【第22章‑2】 第一服・第二服(華やかで喧噪の闘茶)
座敷には、すでに客が揃っていた。
灯りが低く、茶碗の影が畳に落ちていた。
亭主が、第一服の茶碗を運んだ。
茶碗の縁が、灯りを受けて光った。
客の目が、その光に吸い寄せられた。
「では、第一服。」
亭主の声が静かに響いた。
茶碗が、ひとつずつ客の前に置かれた。
最初の客が、茶を口に含んだ。
その瞬間、座敷の空気がわずかに動いた。
「……宇治。」
客の声が落ちた。
すぐに、別の客が言った。
「いや、これは……堺の混ぜよ。」
声が重なり、ざわめきが広がった。
銭袋が、畳の上に置かれた。
「十貫。」
その声に、別の客が笑った。
「ならば、十五貫だ。」
金の音が、座敷の奥まで響いた。
茶の香りよりも、金の匂いが強かった。
(……味を見ておらぬ。

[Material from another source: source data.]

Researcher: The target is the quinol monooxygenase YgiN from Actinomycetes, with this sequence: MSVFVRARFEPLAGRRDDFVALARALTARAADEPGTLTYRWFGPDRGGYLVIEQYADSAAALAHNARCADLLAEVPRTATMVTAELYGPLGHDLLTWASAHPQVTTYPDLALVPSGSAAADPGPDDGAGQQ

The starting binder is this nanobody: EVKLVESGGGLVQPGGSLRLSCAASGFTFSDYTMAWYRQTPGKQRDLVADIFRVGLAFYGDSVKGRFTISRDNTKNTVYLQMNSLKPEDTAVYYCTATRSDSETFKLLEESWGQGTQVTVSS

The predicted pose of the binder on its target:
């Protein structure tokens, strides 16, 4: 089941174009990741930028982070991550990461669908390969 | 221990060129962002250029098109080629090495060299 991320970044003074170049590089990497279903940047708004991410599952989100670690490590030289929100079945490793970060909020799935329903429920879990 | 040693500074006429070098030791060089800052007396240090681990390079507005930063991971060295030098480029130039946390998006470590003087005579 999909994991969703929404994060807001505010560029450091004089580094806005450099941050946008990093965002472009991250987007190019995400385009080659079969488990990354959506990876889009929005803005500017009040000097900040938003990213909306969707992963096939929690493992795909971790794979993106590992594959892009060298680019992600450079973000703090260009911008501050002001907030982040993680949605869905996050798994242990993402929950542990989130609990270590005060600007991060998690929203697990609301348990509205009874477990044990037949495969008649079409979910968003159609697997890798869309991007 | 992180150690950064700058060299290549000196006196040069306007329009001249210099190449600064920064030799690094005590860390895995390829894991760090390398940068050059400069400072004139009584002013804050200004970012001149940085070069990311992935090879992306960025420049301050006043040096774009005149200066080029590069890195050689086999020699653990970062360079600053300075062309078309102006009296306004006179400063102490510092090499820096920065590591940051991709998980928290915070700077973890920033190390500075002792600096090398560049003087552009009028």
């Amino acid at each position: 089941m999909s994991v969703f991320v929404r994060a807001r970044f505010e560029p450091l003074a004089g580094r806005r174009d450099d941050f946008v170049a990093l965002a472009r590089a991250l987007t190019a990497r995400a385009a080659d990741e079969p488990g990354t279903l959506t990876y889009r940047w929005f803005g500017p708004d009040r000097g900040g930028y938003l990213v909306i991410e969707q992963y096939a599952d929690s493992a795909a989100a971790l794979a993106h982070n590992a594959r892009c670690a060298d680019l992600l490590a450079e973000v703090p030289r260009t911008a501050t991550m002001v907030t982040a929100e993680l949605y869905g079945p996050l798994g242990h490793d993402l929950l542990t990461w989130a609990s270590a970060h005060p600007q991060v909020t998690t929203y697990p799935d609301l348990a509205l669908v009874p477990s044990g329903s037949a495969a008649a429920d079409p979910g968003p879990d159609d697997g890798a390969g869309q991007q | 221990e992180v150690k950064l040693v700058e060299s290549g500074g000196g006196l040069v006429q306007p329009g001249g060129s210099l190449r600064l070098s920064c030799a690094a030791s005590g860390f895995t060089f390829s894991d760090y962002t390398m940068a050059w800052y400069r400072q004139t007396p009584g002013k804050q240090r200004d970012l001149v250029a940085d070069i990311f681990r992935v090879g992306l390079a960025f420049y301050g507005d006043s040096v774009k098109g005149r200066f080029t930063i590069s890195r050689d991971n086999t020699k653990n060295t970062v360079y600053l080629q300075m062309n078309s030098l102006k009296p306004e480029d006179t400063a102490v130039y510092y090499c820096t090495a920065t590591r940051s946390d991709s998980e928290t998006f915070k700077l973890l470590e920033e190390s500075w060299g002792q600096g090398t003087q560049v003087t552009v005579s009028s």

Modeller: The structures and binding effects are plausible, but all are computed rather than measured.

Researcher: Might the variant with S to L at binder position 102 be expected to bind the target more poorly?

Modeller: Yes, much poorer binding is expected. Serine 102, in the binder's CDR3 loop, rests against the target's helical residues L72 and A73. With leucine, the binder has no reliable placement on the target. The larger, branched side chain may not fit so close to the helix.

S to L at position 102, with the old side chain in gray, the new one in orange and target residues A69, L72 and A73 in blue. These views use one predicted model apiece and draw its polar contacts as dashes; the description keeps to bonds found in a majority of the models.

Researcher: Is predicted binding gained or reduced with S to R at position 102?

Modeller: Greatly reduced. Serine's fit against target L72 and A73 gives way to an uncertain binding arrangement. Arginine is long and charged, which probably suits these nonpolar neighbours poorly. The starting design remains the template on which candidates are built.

)
四郎次郎は、客の目を見た。
茶碗が回り、第二服が始まった。
亭主の手つきは静かだったが、
客の呼吸は、すでに浅くなっていた。
「どうだ。」
「いや、違う。」
「さっきのより軽い。」
声が重なり、座敷が揺れた。
若い茶人が、額の汗をぬぐった。
その手が、わずかに震えていた。
(……金が、手を乱しておる。)
豪商のひとりが、扇で口元を隠した。
「二十貫でどうだ。」
その声に、周りの者がざわついた。
茶碗の中の茶は、
静かに湯気を立てていた。
だが、その湯気を見ている者は少なかった。
四郎次郎は、座敷の端を見た。
久秀が、静かに客の動きを追っていた。
(久秀様も、感じておられる。)
第二服が終わり、
亭主が茶碗を下げた。
座敷には、金の気配だけが残った。
闘茶の熱は、
すでに茶そのものから離れつつあった。